Tuesday, July 14, 2009

Drive-in evangelism and the agony of defeat

After a storm that could be categorized as a "Chicken-Drowner," the sky cleared, a rainbow appeared and we decided to enjoy our Friday evening. We shared the Gospel on Friday night where I'd never shared it before: the Drive-in Movie Theatre. There are still two drive-in movie theatres in the next county. So after the storm we headed out. We brought our tracts and after we got a place to park my son and I took off. We tracted all the bathroom stalls and dropped some wallets and then we went to have some one-on-one conversations.

We saw two young men standing near the concession stand who worked at the drive-in. The first guy we handed a million to wasn't too thrilled with the Obama Million. My son quickly said, "If you don't care for him, then you'll love this." Great come back, buddy. He reluctantly took it and so we asked if he'd ever given much thought to what happens when you die. He mumbled something, handed it to the man standing next to him and walked away.

I thought, "OK, he just didn't want to talk. We'll just talk with the next guy." We handed him a Celebrity Million and asked the same question. His name was Gerald. He said he didn't really know if he was going to heaven and wasn't too concerned. I said, "None of us know the day we're going to die. I mean, I'm sure that Michael Jackson didn't think the day he died would be his last day, you know?" He agreed. My son asked, "So do you think you're a pretty good person?" He said, "Oh yeah. I'm not that bad." I told him I used to think the same thing because I'd never been to prison so I couldn't be all that bad. He laughed. Then we started taking him through the law so he could see that his standard of goodness didn't matter and that we could get to grace.

He said he agreed and as I was talking a woman walked up and joined the conversation. It turns out it was his wife named Becky. Well, as she came up he fuzzed out and walked away. I thought, "Fine, maybe we can talk to her and we'll have a good conversation with her." I asked Becky if she thought she was going to heaven when she died. She said she hoped so. We went through the same scenario with her. I asked if she read her Bible every day and she said, "Not really, it's been awhile." So, I asked her, "Becky, if Gerald were to write you love letters to you would you just let them sit on the table unopened or would you want to find out what they said?"

The moment was pregnant with silence. Then she said, "I don't really know, maybe not." In my mind I started screaming, "Mayday! Mayday! " I said, "Are you serious?! You mean if your husband sent you letters professing his love for you you're not sure if you'd open them?" She kind of laughed and then said, "I guess." I'm thinking, "OK, either there are serious marital problems or she is dingy." We got past that and got to worldly sorrow versus true repentance. She seemed to have a true understanding of godly sorrow versus doing the same thing over and over again, but then it happened: a girl popped her head out the door of the concession stand and said, "Becky, could I see you in here for just a minute?" She said it with a smirk on her face and kind of laughed. Then we saw the first guy around the building and Gerald was next to the lady that called to Becky. Becky did not work for the theatre. She'd just been taken away as we were finishing but I know it was because they were trying to pull her away. It was abrupt and stopped. Just like that.

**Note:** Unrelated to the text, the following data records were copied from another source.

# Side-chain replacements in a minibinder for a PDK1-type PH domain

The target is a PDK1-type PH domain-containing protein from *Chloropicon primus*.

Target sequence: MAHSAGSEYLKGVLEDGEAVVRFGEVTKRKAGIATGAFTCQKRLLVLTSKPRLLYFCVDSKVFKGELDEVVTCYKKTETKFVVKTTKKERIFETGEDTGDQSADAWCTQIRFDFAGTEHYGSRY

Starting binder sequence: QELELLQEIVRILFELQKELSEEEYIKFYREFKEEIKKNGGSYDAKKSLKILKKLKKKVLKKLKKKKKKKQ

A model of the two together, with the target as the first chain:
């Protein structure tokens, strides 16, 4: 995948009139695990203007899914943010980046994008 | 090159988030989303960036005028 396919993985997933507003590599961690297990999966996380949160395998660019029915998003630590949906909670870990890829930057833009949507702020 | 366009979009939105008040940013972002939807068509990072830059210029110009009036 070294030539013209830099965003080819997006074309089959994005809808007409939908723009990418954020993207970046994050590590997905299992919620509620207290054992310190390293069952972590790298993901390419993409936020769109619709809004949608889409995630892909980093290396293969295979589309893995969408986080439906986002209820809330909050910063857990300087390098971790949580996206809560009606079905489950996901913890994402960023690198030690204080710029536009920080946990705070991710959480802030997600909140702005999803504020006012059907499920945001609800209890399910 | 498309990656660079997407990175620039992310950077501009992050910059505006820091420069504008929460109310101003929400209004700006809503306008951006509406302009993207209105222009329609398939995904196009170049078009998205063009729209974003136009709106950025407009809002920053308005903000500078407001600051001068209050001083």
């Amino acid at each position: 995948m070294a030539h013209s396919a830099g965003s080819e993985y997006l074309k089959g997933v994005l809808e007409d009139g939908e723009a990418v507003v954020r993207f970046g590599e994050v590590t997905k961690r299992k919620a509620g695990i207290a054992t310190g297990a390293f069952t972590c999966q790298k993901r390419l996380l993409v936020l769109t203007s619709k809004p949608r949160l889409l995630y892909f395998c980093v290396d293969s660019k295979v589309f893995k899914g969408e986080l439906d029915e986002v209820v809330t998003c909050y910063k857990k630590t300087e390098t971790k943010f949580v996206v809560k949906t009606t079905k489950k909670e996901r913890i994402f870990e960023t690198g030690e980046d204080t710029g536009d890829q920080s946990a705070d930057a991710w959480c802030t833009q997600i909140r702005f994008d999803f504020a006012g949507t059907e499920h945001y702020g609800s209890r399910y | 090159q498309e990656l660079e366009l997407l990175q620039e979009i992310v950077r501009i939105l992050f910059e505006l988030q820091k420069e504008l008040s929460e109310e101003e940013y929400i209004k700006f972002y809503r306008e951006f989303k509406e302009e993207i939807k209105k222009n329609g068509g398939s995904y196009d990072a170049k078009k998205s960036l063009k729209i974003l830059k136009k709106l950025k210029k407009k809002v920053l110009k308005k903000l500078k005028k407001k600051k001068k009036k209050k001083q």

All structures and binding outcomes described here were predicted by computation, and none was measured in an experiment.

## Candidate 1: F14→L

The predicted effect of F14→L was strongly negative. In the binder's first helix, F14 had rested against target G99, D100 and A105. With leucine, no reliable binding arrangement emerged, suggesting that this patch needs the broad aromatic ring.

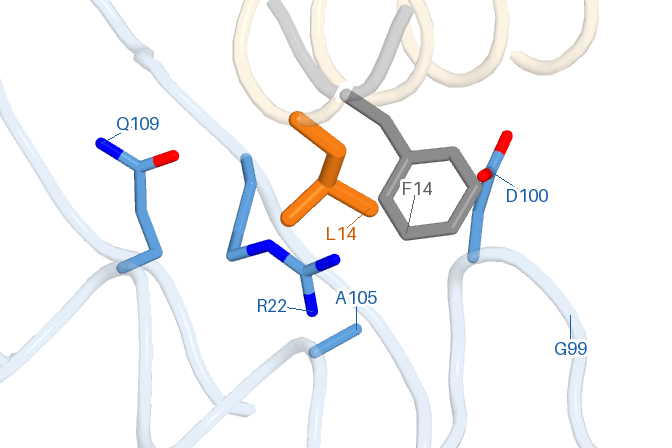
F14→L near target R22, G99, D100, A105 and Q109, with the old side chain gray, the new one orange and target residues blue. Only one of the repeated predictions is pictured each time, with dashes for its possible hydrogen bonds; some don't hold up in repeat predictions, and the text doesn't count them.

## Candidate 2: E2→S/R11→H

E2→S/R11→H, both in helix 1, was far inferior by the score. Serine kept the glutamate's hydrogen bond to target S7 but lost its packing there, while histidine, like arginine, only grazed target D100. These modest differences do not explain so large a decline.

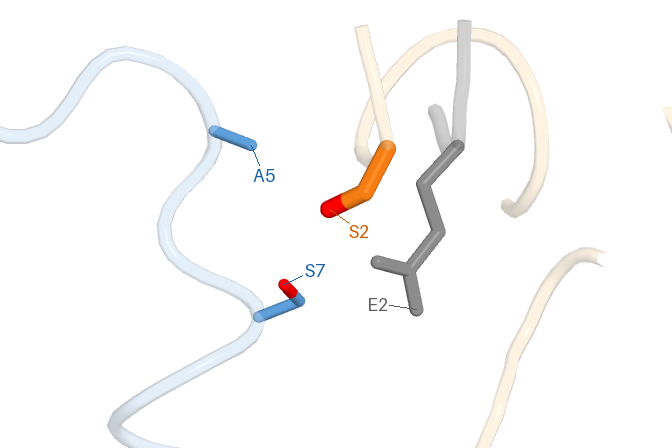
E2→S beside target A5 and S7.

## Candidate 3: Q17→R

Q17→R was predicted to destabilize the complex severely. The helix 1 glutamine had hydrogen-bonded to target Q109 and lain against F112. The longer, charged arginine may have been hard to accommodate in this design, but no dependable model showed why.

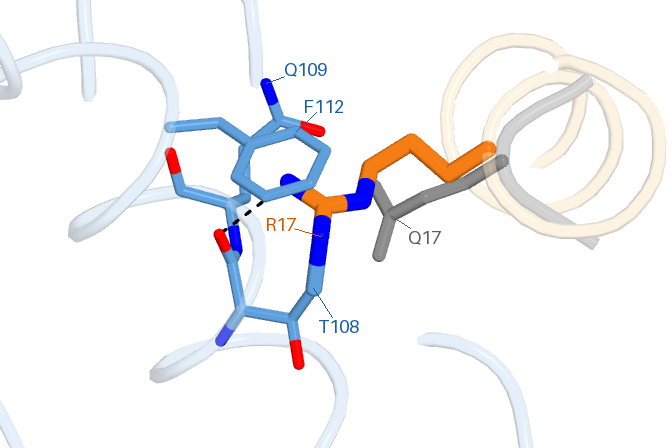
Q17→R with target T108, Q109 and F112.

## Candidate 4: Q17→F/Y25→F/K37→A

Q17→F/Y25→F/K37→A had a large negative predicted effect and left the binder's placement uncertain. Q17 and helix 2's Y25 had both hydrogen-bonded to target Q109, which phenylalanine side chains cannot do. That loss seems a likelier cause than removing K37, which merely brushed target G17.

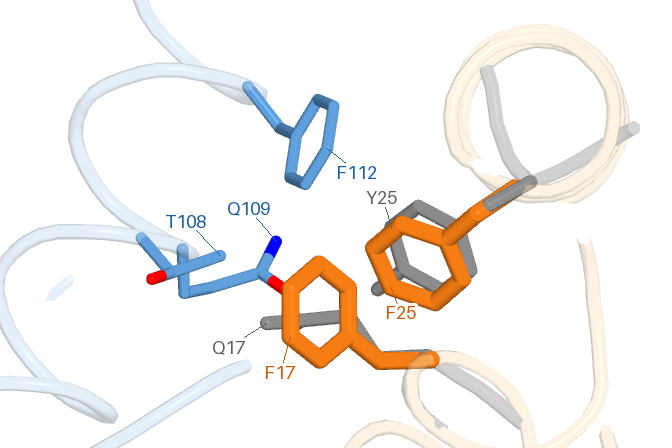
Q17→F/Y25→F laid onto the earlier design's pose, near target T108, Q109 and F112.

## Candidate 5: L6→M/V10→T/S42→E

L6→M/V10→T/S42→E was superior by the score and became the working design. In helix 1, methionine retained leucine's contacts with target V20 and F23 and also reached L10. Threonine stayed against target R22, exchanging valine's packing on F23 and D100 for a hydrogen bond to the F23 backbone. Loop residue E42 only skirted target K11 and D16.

As we walked away the image of the skier going down the ski jump at the beginning of ABC's Wide World of Sports ran through my head as the famous words, "...and the agony of defeat." echoed through my mind. I shared the image with my son who had no clue what I was talking about since he wasn't alive when that image was played every Saturday in the '70's. Mental note: look up this video on Youtube and show him.

I have noticed that my witnessing encounters over the past few months have become more difficult. I still haven't shared my encounter with a teen at the Expo who was steeped in postmodern Darwinistic indoctrination who kept throwing out so many red herrings that I almost blew a neuron trying to keep up with what trail he was hopping down. I suppose that is what happens as you share the Gospel. I am assuming that God is gracious to let you start on the bunny slope and then after you get a little experience and have only fallen a few times He then takes you to the next slope. I know that you can't improve your witnessing abilities without experiencing a wide range of situations, but lately I've had some real corkers. I'm not concerned about if they think I'm a religious fanatic, but I just want to make sure that they really got the whole Gospel and that I wasn't a bonehead and said something incorrect or wasn't able to get the whole truth out.

I just prayed in my thoughts, "Well, Lord, at least the bathrooms have tracts all over them and they will all be gone by the time the evening is over."
We went back to where our car was parked and my son walked up to the carload which looked like a mom and 5-6 kids. It looked like she had hers and maybe some of her children's friends. At first I thought he was just standing there waiting for a response. What I couldn't see is that he was sharing the Gospel with one of the teen guys sitting on the tailgate. This was the BEST thing that happened the whole night. He went completely through the Gospel and then some of the kids asked for more millions. I was so thrilled for him. This was maybe the 3rd or 4th time that he has actually shared the Gospel start to finish with someone without help from another adult. I was so thankful that God allowed him to share with these kids. What an awesome night!